Member of the National Council
- In office 2019–2023
- Constituency: Canton of Zürich

Personal details
- Born: 2 February 1971 (age 55) Lille, France
- Citizenship: Switzerland; France;
- Party: Green Liberal Party
- Education: University of Basel (Lic.); University of St Gallen (MBA);
- Occupation: Lawyer, businesswoman

= Judith Bellaiche =

Swiss politician

Judith Sarah Jäger Bellaiche (born 2 February 1971, Lille, France) is a Swiss lawyer, Green Liberal Party politician who served as a member of the National Council from 2019 to 2023. She is the managing director of Swico trade association.

== Education ==
Bellaiche studied Law at the University of Basel and an Executive MBA in General Management at the University of St Gallen.
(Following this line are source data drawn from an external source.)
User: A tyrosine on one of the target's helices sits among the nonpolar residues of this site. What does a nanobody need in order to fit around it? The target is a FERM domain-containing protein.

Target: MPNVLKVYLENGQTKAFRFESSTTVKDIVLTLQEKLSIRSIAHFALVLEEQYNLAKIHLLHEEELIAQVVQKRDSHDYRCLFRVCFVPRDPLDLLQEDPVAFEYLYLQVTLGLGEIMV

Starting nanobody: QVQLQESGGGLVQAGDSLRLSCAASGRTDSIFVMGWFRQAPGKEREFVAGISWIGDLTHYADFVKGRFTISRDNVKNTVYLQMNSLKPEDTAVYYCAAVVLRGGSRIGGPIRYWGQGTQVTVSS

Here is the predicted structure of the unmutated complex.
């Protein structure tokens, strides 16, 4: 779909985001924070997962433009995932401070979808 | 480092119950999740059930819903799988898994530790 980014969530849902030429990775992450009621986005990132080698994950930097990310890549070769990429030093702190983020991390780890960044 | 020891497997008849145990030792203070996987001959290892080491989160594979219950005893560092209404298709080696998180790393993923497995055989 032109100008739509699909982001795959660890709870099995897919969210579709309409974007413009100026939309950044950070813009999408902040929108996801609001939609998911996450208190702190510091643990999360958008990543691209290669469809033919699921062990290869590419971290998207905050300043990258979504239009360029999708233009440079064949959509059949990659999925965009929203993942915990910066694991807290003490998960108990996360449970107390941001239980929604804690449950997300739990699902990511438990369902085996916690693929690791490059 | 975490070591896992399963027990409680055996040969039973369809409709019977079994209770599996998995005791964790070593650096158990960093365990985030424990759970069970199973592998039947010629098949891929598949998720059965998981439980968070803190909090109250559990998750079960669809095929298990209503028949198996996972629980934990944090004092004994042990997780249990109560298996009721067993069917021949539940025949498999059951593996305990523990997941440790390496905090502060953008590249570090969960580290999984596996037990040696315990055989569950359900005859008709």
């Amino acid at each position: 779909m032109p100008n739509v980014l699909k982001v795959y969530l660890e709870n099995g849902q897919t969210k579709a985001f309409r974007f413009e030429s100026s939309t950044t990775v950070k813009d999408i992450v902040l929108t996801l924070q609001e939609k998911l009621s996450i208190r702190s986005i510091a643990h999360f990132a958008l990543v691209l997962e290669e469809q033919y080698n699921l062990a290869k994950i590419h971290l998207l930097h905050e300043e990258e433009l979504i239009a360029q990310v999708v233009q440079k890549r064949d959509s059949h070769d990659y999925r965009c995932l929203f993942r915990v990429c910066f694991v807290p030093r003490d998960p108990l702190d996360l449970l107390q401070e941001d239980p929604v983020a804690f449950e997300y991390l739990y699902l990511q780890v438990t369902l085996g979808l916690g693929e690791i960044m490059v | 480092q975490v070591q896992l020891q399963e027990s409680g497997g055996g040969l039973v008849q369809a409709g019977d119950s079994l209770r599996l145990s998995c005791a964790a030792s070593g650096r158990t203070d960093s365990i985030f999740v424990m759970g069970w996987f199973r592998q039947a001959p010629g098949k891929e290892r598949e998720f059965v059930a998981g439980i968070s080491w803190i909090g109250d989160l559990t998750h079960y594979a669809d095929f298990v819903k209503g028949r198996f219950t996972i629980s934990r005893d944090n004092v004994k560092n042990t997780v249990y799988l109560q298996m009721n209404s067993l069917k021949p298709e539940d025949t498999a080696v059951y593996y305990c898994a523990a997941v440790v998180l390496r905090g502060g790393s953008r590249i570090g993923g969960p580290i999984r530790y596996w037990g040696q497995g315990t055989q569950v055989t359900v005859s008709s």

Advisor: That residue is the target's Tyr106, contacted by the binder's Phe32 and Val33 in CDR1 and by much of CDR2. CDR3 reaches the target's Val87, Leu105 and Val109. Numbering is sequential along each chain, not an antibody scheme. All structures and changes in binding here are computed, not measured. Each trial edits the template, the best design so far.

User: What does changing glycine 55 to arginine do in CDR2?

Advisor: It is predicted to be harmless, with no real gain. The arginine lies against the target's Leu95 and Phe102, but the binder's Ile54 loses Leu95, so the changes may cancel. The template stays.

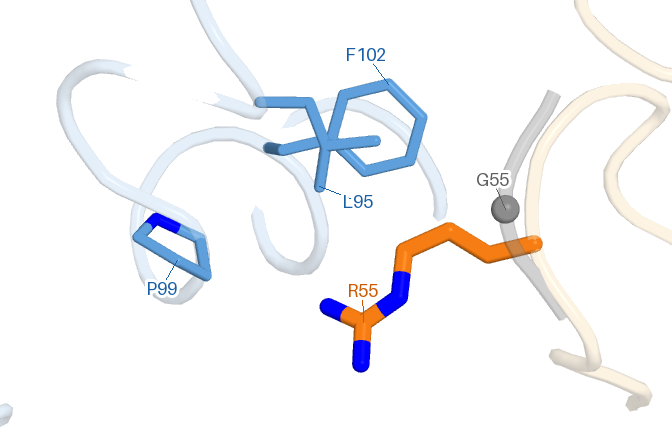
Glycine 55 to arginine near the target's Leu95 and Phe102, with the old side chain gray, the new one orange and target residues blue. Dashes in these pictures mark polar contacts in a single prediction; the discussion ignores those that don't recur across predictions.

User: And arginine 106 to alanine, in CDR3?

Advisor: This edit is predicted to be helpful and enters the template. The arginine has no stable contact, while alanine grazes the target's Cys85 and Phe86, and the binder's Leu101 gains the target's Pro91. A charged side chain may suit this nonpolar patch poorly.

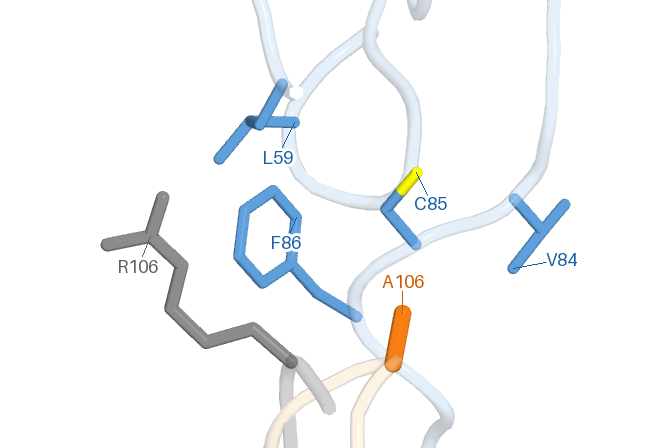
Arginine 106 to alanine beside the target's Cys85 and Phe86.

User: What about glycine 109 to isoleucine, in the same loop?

She began a career in finance where she worked for several years before co-founding a business.

== Political career ==
Bellaiche began her political career in her local community as an elected councilor in Kilchberg, Zürich where she served for 8 years. She headed building construction, real estate and planning department. In 2011, she was elected to the Zürich Cantonal Council where she was a member of Intergroup Conference from 2015 to 2019 and a member of WAK Commission for Economy and Taxes. She was elected to the National Council in 2019.